**TASK PROMPT**. The stretch from the line with "Starting minibinder, 75" through the line with "Predicted starting complex, target" in the records below: write it out exactly, and nothing else.

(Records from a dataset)

* * * * * * *

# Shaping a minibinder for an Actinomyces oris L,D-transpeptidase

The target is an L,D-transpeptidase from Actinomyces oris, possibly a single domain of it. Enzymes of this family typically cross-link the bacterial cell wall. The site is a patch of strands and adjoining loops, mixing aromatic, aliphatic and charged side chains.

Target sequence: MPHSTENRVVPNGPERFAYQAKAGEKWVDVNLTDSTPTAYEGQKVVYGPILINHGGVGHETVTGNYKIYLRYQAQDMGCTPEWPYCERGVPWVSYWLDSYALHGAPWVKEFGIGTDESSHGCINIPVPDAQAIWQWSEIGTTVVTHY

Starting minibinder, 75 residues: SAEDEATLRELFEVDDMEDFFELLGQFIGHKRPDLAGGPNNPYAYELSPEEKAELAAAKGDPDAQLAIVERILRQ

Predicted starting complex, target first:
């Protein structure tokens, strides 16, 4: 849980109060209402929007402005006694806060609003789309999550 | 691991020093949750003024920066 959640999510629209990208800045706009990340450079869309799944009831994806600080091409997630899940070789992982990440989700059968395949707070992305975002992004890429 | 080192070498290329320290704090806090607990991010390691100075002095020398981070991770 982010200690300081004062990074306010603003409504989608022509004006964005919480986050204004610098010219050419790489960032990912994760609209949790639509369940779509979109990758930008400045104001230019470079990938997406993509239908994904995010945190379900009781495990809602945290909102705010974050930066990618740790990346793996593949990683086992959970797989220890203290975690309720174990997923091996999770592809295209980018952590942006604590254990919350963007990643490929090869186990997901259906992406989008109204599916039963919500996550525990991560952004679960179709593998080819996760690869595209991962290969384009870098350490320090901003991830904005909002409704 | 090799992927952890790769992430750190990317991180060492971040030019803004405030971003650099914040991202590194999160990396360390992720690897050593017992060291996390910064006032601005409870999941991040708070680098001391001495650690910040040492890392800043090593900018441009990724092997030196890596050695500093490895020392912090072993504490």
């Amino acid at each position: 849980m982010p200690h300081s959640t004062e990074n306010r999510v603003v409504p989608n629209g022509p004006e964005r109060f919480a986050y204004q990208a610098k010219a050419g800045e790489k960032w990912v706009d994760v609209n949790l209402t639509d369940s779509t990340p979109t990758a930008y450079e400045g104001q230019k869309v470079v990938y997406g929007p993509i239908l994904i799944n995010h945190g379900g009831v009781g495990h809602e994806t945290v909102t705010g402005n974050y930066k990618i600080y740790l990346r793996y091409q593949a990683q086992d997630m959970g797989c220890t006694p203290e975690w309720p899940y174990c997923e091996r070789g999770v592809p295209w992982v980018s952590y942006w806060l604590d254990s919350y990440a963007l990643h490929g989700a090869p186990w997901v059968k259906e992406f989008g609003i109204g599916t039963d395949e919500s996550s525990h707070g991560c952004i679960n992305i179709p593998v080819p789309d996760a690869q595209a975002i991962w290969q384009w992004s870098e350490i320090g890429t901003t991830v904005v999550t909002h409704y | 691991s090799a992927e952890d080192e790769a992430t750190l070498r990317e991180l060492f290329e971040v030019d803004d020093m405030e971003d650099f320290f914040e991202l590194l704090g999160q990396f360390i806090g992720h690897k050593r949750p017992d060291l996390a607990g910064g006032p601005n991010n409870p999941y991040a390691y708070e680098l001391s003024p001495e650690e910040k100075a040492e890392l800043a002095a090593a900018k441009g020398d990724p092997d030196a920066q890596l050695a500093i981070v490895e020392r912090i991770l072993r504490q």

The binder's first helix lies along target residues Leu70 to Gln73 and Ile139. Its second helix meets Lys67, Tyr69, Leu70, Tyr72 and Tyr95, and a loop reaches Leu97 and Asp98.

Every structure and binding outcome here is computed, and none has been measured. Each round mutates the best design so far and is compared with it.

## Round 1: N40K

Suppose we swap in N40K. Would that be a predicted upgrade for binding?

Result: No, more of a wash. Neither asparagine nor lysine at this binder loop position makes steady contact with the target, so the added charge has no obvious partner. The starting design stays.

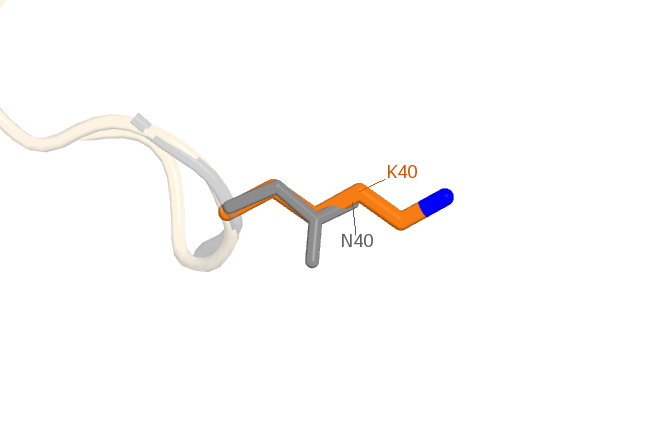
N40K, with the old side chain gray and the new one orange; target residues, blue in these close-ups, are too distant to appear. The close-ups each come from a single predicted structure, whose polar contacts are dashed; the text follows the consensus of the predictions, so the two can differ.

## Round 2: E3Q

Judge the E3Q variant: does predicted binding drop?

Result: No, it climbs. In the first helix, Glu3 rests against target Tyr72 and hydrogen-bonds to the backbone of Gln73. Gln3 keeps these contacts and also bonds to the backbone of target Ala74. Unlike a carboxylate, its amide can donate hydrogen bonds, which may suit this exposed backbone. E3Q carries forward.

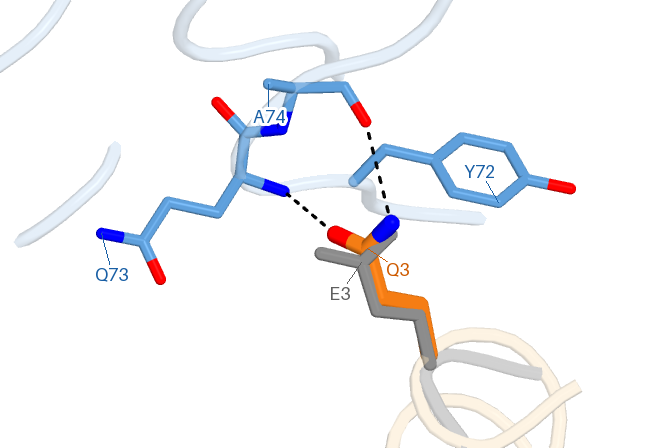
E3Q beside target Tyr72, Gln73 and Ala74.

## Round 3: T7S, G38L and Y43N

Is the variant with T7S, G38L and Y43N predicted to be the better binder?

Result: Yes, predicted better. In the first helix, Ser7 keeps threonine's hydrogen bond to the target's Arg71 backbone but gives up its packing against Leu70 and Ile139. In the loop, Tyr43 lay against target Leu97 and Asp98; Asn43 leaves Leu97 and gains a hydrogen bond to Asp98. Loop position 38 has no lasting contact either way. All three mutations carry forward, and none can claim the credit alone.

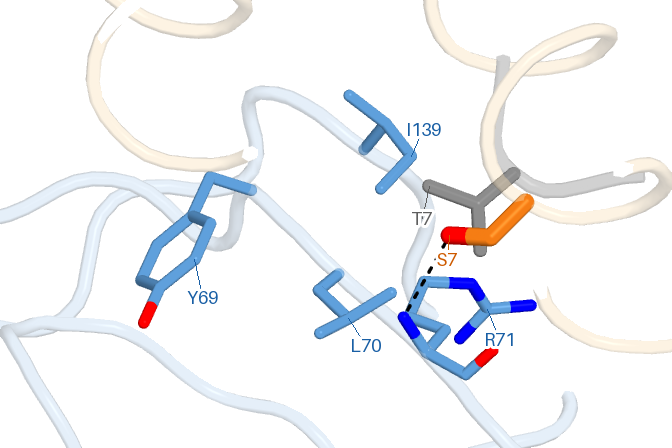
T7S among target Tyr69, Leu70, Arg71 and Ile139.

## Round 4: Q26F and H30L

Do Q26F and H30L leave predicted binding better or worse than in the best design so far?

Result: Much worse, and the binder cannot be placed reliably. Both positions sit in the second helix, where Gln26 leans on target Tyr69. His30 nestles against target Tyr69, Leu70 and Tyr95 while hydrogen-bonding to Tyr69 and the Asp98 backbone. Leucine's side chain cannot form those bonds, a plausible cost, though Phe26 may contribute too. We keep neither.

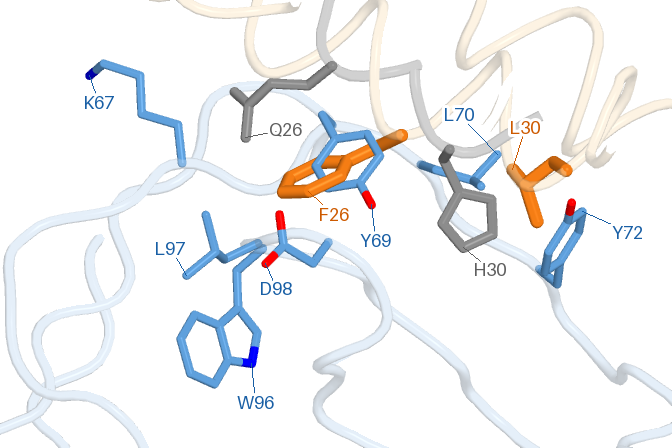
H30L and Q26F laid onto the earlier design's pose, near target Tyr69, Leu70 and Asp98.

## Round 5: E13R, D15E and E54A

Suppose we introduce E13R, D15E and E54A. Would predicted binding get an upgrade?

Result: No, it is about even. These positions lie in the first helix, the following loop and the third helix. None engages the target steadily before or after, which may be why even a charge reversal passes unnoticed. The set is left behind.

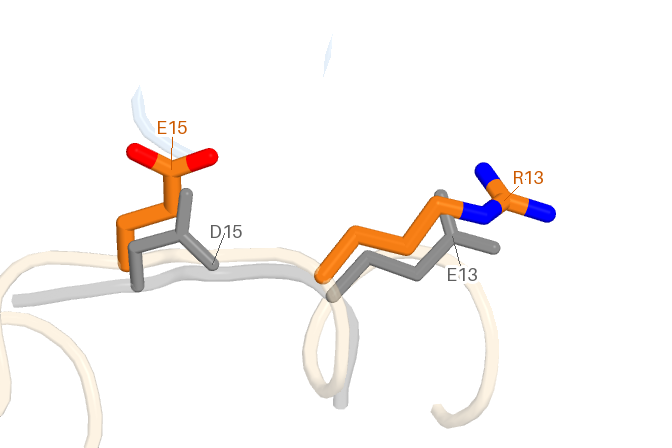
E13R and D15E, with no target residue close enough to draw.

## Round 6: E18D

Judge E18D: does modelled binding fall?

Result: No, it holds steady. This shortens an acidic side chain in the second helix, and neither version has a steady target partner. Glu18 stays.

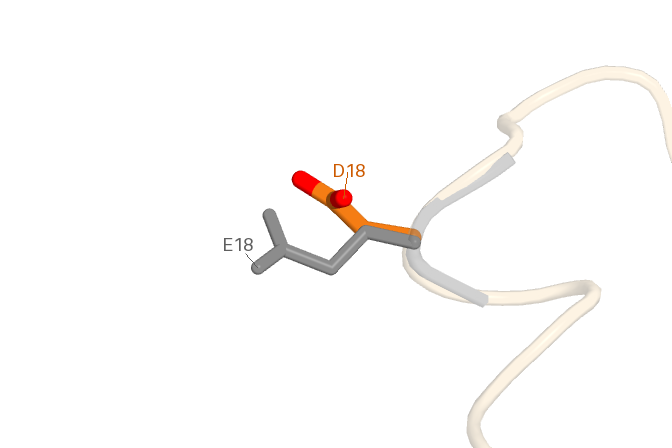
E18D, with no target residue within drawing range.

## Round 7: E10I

* * * * * * *

**SOLVED EXERCISE**.
Starting minibinder, 75 residues: SAEDEATLRELFEVDDMEDFFELLGQFIGHKRPDLAGGPNNPYAYELSPEEKAELAAAKGDPDAQLAIVERILRQ

Predicted starting complex, target first:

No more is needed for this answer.